# WHAT YOU SHOULD DO:
Out of the lines below, please list those that hold the string "Repeated".

(Items from a data source)

☆ ☆ ☆ ☆ ☆

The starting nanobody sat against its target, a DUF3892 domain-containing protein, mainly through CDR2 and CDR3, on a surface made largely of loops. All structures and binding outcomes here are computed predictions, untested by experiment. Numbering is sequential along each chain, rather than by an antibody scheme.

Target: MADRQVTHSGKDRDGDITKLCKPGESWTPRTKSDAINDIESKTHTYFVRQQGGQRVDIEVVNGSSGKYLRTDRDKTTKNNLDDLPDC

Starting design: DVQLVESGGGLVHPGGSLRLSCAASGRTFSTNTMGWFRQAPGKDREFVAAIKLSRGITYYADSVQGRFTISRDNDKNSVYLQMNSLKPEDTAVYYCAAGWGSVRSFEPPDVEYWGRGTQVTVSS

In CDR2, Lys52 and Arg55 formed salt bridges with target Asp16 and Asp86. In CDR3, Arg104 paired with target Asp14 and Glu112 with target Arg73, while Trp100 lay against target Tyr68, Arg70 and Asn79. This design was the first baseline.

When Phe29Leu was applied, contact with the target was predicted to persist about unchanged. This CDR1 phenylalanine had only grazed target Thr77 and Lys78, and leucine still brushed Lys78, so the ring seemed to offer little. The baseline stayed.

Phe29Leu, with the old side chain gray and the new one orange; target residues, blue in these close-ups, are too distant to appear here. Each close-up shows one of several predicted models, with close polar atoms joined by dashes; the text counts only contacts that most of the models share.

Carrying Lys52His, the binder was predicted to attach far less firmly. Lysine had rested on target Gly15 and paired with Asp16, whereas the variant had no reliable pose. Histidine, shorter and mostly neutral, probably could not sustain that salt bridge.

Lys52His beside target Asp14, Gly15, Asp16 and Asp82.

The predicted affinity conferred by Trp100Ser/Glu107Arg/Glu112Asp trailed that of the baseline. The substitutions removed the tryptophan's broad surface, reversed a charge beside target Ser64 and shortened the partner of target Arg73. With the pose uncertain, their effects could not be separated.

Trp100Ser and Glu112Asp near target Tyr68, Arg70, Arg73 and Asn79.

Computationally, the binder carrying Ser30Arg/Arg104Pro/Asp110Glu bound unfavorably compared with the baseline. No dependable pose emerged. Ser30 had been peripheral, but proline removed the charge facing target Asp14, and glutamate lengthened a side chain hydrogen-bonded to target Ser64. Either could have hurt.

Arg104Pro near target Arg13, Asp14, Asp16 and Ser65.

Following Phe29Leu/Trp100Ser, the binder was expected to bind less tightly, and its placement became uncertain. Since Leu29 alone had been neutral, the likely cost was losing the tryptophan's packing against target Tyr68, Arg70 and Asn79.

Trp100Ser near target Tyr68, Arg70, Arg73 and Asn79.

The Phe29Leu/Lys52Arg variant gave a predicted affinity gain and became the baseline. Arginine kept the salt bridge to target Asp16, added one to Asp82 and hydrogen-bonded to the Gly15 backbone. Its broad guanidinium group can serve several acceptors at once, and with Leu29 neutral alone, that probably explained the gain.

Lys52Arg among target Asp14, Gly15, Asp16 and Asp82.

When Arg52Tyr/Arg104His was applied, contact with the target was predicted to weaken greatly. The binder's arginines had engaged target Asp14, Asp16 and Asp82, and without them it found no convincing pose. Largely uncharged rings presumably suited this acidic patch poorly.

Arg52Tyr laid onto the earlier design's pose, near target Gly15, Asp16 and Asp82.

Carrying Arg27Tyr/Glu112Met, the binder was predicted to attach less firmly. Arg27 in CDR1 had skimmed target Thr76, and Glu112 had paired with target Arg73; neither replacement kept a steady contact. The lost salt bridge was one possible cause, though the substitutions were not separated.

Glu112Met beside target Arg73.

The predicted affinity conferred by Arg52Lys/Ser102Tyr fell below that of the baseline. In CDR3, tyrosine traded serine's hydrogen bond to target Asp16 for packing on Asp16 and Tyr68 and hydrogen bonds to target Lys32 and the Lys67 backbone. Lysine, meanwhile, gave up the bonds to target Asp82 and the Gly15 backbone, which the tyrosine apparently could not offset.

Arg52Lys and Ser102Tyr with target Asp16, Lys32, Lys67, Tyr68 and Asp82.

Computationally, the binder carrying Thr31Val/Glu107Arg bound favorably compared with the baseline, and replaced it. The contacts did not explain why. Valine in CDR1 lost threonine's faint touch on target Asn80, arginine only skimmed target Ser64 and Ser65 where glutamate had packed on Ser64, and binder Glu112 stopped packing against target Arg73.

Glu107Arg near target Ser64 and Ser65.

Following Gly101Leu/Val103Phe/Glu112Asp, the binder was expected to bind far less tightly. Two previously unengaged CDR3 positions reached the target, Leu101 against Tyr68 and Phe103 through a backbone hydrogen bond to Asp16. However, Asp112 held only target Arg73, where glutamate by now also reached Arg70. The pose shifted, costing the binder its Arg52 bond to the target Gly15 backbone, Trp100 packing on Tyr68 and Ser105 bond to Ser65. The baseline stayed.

☆ ☆ ☆ ☆ ☆

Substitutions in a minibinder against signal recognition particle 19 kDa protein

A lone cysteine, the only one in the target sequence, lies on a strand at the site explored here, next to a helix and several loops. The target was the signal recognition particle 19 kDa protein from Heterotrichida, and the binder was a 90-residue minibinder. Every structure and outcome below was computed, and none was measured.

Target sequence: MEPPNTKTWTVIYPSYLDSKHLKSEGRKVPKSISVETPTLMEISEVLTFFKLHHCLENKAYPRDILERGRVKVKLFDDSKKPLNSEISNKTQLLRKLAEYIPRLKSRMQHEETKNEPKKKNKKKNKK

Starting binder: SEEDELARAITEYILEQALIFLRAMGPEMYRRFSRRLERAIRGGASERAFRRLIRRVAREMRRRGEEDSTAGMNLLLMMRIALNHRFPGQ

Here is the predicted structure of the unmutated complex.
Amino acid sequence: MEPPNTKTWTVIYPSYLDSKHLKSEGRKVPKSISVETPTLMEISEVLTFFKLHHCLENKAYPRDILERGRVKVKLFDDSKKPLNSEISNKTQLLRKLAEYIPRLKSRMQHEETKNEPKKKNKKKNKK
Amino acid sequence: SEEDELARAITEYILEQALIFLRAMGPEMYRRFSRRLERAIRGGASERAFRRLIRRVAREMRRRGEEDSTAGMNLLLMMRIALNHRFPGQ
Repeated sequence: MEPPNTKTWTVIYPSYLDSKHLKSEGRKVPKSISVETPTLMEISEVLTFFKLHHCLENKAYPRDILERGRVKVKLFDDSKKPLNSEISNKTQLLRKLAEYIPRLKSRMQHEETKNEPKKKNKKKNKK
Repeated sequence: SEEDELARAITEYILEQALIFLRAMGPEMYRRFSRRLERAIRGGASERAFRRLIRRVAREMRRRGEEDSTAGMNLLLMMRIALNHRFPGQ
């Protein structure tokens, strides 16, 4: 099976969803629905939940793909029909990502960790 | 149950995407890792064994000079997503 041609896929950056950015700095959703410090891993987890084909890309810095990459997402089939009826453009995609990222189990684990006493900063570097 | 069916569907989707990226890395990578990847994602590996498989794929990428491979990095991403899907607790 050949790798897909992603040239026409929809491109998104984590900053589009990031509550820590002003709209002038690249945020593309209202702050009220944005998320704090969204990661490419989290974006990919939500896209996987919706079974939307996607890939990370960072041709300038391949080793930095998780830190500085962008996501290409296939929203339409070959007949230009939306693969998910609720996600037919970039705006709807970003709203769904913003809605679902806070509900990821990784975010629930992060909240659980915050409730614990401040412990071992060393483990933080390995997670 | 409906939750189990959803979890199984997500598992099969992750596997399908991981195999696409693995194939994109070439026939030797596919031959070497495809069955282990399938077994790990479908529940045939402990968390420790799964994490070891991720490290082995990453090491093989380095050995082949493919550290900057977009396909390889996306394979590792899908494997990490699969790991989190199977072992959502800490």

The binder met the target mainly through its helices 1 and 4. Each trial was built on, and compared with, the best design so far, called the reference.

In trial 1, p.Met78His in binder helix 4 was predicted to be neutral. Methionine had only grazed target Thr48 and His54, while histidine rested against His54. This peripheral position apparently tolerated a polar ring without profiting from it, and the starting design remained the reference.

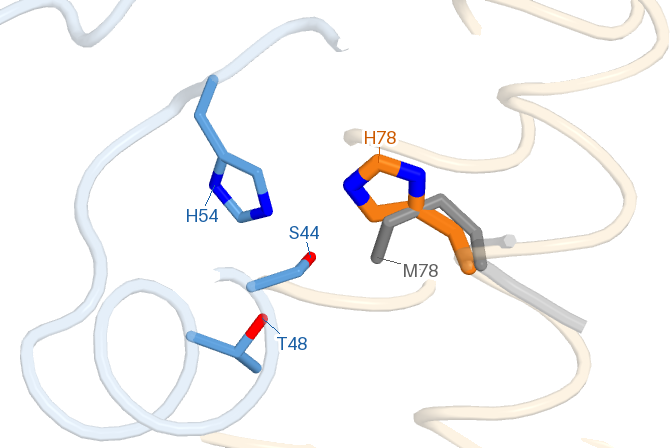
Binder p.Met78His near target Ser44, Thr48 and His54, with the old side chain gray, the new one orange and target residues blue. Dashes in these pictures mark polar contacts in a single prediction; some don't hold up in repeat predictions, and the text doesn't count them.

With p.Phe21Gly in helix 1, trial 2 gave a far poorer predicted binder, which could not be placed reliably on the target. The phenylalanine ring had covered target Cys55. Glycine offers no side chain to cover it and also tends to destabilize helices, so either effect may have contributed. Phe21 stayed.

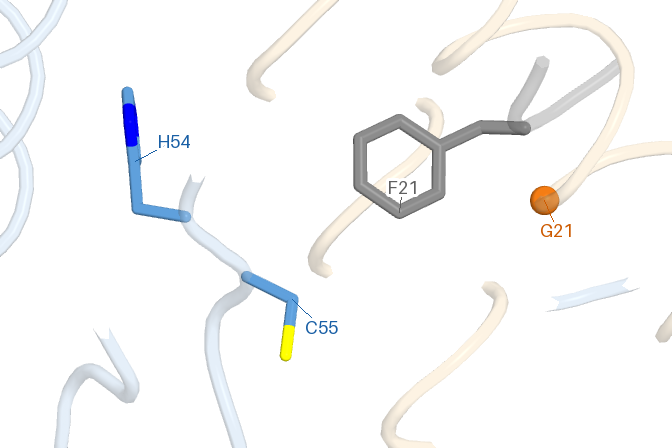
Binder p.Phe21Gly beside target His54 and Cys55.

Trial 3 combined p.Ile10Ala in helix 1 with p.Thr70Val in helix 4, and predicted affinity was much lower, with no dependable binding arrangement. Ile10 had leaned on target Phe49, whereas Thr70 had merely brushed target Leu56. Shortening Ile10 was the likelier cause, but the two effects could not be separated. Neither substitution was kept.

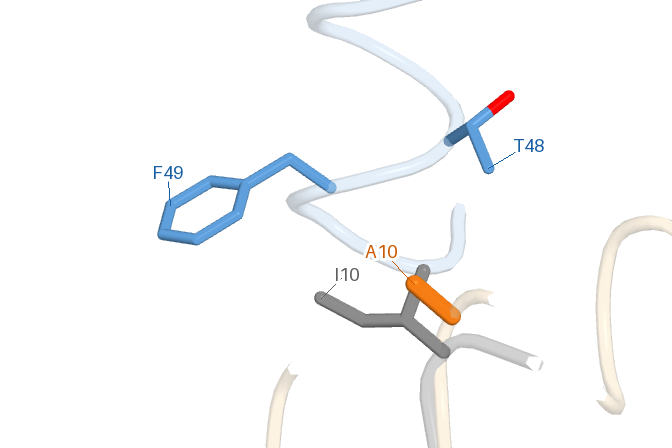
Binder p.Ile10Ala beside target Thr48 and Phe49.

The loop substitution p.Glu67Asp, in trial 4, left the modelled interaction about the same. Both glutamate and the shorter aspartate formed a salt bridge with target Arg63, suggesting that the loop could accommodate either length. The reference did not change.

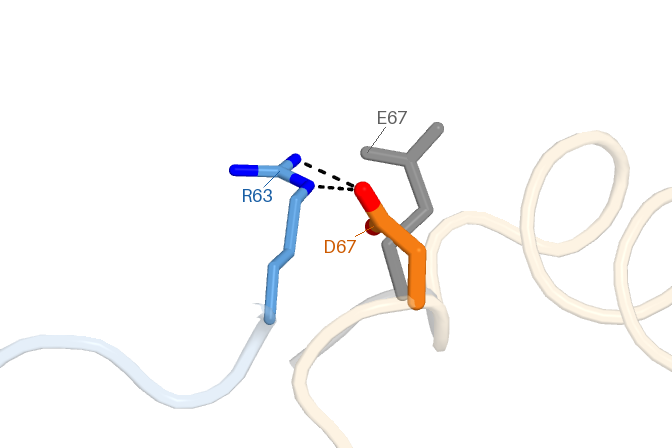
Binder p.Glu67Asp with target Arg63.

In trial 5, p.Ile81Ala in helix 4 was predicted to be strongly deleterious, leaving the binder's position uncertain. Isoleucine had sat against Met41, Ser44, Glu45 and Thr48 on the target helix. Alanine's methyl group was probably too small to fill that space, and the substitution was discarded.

☆ ☆ ☆ ☆ ☆

# SOLUTION TO THE PROBLEM:
Repeated sequence: MEPPNTKTWTVIYPSYLDSKHLKSEGRKVPKSISVETPTLMEISEVLTFFKLHHCLENKAYPRDILERGRVKVKLFDDSKKPLNSEISNKTQLLRKLAEYIPRLKSRMQHEETKNEPKKKNKKKNKK
Repeated sequence: SEEDELARAITEYILEQALIFLRAMGPEMYRRFSRRLERAIRGGASERAFRRLIRRVAREMRRRGEEDSTAGMNLLLMMRIALNHRFPGQ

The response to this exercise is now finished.